═════ Exercise inputs ═════
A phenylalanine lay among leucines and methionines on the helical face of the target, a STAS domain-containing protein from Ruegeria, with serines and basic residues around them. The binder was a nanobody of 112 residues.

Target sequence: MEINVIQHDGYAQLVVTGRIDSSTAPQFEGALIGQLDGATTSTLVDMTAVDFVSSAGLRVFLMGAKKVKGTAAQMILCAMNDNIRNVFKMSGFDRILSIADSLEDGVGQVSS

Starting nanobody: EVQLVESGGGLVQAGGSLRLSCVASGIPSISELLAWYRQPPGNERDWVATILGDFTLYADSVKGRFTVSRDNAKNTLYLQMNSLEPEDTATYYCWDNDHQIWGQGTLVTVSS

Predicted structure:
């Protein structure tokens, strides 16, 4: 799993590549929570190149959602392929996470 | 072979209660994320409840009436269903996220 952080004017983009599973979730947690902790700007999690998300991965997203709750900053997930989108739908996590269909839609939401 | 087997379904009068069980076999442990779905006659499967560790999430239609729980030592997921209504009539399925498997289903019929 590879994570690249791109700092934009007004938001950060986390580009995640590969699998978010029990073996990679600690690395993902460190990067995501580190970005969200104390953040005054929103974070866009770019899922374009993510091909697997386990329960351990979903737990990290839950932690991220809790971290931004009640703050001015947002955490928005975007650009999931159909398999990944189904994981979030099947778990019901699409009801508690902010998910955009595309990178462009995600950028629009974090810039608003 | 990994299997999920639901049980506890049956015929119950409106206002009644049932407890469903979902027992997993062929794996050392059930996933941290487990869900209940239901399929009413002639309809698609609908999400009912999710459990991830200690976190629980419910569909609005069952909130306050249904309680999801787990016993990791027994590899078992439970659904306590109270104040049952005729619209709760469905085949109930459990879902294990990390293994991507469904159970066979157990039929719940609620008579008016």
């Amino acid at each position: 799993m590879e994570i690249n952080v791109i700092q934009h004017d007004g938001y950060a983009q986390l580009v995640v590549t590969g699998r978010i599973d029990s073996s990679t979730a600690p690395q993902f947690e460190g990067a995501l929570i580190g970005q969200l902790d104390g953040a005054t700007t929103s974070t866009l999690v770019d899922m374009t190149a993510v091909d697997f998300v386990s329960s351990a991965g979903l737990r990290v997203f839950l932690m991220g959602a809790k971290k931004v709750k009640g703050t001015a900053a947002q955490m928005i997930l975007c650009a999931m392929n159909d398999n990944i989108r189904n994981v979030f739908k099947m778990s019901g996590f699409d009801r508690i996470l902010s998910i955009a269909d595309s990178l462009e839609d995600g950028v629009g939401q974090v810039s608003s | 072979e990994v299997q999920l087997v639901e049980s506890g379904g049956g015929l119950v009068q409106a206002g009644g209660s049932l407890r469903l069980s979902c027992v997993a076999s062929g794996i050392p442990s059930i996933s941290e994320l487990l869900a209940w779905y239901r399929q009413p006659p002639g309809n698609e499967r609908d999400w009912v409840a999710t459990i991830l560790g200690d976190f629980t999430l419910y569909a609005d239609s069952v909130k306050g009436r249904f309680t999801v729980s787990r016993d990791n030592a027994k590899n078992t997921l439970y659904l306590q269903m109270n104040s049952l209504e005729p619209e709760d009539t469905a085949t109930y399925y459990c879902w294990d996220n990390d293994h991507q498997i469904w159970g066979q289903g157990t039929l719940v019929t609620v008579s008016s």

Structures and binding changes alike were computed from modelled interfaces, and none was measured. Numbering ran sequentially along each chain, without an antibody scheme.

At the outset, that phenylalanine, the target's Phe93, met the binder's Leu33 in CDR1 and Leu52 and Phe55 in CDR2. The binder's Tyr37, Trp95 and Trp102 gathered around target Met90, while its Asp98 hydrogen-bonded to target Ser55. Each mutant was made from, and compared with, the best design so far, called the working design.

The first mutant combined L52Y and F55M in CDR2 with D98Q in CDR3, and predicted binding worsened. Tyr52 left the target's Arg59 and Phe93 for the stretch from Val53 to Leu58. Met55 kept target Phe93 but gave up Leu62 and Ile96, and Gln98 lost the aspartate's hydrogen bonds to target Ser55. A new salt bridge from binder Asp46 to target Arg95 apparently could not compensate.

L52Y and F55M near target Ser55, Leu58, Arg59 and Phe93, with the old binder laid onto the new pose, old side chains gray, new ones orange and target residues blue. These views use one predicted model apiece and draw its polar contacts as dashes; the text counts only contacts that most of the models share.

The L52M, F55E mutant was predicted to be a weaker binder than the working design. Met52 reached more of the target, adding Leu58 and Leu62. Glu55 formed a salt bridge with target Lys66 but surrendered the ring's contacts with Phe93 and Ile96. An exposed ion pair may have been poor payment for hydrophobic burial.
═════
═════ Exercise inputs ═════
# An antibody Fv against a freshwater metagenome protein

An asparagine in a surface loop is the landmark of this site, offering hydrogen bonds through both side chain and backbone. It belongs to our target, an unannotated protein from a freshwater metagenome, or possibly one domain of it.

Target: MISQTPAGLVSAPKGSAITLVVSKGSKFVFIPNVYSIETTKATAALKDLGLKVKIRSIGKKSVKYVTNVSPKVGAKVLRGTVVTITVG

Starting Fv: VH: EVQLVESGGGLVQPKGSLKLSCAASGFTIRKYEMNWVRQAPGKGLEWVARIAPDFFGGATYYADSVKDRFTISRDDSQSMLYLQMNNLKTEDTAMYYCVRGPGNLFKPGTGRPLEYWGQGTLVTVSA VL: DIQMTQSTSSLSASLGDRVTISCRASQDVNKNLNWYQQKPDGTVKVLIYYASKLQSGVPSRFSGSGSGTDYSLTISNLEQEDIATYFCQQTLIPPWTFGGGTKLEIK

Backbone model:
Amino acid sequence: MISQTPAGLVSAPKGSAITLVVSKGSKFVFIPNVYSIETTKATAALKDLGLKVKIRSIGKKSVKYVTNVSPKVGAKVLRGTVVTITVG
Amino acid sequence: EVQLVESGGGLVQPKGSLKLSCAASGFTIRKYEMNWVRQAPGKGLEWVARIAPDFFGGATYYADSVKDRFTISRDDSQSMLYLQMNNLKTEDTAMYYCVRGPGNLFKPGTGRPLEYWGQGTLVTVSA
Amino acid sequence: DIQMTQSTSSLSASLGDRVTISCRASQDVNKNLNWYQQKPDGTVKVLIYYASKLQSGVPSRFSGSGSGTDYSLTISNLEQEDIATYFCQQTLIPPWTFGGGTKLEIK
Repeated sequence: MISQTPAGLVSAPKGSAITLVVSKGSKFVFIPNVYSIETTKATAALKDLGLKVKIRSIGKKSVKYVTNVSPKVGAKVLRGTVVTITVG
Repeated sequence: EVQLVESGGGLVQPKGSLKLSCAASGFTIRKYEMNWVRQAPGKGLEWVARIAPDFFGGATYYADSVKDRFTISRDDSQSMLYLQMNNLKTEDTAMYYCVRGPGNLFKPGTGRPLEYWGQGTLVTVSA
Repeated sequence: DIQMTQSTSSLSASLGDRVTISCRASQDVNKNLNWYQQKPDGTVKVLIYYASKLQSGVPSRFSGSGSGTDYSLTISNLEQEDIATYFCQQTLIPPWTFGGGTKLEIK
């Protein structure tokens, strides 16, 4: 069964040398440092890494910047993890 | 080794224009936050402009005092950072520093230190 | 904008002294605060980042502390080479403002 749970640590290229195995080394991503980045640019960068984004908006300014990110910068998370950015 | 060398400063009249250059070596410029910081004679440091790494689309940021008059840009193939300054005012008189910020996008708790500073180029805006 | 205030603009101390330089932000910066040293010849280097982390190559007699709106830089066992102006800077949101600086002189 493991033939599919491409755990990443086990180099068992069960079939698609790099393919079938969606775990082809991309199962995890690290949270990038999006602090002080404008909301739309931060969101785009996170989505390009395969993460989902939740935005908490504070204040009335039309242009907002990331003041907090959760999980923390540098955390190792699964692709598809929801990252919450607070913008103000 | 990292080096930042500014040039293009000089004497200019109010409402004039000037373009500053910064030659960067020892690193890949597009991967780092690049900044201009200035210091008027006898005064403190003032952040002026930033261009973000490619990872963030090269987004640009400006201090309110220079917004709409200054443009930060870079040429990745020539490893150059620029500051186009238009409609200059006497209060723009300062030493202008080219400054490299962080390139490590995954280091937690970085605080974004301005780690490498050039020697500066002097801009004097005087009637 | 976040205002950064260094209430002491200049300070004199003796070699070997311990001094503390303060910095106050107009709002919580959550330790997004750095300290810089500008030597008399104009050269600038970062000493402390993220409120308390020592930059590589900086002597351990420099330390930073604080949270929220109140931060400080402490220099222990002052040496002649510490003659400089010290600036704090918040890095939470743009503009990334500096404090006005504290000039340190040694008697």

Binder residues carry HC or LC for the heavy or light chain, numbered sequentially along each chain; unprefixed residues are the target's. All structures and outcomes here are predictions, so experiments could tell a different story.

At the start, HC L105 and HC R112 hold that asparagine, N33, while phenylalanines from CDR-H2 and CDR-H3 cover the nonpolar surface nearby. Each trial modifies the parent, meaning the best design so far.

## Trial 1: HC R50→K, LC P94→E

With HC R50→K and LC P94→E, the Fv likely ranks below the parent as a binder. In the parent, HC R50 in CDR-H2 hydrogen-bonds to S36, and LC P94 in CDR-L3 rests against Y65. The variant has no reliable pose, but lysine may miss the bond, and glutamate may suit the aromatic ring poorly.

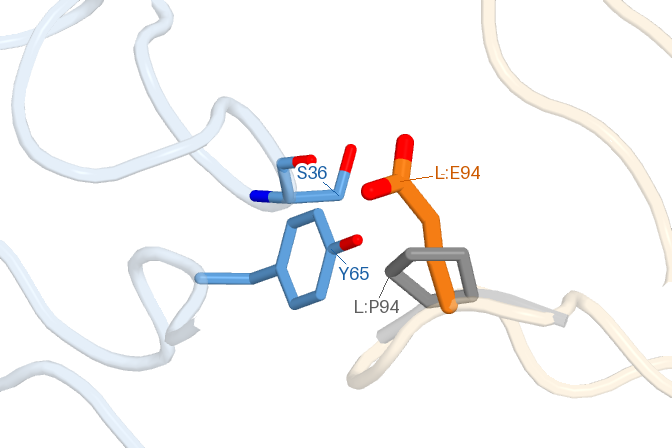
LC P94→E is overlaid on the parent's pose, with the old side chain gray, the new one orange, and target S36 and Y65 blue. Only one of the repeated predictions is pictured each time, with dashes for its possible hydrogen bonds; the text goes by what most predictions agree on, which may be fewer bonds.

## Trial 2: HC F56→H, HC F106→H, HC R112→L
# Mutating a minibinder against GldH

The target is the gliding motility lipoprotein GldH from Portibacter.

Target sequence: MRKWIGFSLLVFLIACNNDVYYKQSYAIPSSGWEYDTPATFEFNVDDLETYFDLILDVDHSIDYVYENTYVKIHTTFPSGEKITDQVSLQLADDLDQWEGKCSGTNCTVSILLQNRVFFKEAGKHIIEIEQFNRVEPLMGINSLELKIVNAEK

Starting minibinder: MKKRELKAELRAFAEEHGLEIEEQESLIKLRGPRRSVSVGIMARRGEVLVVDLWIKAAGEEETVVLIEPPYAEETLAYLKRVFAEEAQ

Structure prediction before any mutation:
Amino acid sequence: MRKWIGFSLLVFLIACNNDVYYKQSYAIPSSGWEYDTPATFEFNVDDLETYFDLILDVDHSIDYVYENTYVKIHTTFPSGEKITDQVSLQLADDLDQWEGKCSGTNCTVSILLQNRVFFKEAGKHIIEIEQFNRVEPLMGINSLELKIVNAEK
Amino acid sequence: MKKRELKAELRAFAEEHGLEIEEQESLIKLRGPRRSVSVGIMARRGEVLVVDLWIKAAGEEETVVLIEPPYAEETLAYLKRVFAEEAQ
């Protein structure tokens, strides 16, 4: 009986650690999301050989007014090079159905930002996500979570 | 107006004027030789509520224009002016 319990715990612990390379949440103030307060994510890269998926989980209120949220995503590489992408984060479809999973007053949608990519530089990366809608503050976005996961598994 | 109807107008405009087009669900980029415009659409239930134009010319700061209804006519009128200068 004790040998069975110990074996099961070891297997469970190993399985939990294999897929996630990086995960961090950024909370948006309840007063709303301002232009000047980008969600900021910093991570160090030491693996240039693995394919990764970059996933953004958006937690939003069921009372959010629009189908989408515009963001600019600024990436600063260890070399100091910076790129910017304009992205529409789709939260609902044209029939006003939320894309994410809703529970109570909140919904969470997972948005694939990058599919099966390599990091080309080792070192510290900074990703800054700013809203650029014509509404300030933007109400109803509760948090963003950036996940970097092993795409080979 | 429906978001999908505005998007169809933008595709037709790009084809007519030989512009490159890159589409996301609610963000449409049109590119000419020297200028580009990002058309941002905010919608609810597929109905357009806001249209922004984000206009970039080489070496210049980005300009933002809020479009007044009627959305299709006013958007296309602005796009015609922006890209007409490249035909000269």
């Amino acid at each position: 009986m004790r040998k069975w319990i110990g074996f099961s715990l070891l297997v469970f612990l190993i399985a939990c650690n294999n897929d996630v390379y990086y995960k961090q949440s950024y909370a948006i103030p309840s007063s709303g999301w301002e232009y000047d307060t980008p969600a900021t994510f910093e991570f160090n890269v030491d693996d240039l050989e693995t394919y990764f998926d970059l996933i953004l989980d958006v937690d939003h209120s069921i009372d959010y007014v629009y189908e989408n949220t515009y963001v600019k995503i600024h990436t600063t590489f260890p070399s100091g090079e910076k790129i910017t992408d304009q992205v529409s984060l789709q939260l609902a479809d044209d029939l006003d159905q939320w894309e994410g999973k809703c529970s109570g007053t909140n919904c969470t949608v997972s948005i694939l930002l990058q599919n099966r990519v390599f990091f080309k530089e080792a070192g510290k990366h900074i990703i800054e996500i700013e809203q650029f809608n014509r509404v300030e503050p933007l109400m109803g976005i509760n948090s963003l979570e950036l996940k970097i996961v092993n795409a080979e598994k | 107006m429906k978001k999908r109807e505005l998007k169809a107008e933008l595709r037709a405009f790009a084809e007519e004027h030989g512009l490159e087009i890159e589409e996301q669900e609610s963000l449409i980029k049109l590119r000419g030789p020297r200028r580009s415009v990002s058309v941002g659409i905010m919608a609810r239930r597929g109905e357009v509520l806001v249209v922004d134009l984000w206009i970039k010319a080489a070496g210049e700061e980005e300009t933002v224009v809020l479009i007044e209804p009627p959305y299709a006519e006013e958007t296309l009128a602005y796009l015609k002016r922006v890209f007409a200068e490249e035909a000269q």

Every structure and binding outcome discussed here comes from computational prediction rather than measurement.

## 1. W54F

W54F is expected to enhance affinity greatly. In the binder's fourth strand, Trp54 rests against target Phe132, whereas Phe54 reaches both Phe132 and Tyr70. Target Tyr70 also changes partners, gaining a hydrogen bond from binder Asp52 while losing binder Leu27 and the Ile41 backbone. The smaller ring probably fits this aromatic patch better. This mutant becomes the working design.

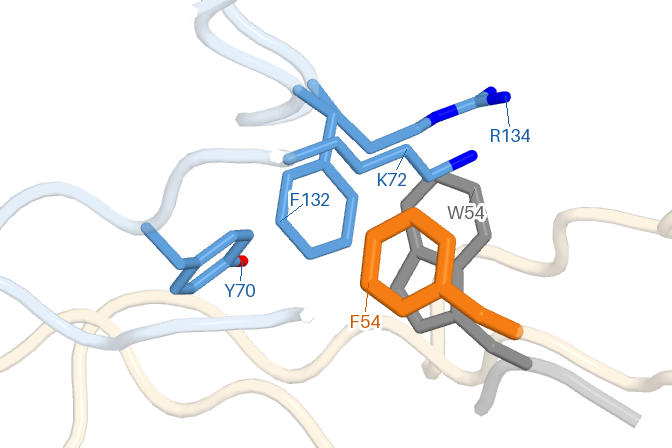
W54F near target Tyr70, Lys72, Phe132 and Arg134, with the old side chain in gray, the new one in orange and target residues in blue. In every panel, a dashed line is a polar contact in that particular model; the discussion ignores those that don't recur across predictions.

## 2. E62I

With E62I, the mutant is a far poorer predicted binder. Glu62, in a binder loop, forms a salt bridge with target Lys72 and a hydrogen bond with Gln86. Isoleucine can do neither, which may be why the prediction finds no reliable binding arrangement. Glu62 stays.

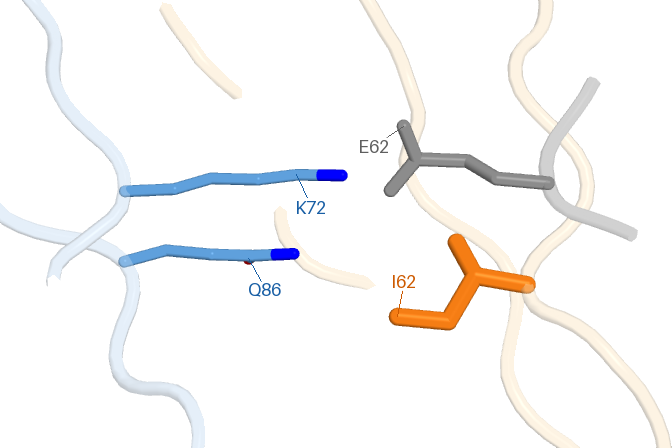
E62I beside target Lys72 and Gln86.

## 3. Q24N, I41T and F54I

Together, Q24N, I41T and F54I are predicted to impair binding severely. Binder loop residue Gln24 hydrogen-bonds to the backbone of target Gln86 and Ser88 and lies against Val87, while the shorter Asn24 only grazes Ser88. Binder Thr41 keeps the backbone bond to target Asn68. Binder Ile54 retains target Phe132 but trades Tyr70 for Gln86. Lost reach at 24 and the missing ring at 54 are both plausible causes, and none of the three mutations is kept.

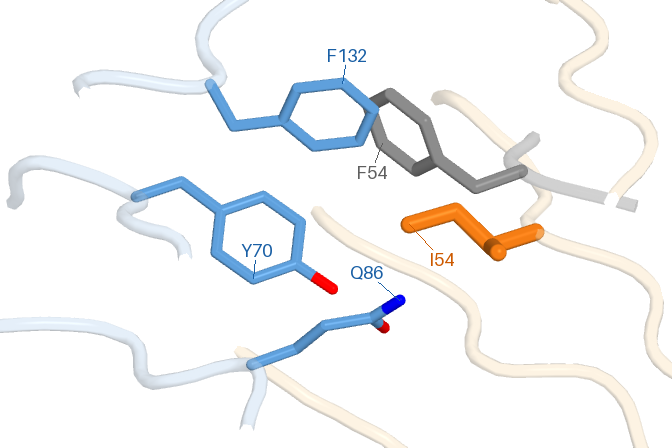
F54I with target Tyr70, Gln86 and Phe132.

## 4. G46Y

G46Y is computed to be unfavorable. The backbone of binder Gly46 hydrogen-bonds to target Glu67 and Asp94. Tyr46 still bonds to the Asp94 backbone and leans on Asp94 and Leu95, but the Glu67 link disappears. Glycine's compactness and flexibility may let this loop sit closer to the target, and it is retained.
═════
Prompt:
Read the entries above and find each line holding the word "blue". Copy it out.

Reply:
L52Y and F55M near target Ser55, Leu58, Arg59 and Phe93, with the old binder laid onto the new pose, old side chains gray, new ones orange and target residues blue. These views use one predicted model apiece and draw its polar contacts as dashes; the text counts only contacts that most of the models share.
LC P94→E is overlaid on the parent's pose, with the old side chain gray, the new one orange, and target S36 and Y65 blue. Only one of the repeated predictions is pictured each time, with dashes for its possible hydrogen bonds; the text goes by what most predictions agree on, which may be fewer bonds.
W54F near target Tyr70, Lys72, Phe132 and Arg134, with the old side chain in gray, the new one in orange and target residues in blue. In every panel, a dashed line is a polar contact in that particular model; the discussion ignores those that don't recur across predictions.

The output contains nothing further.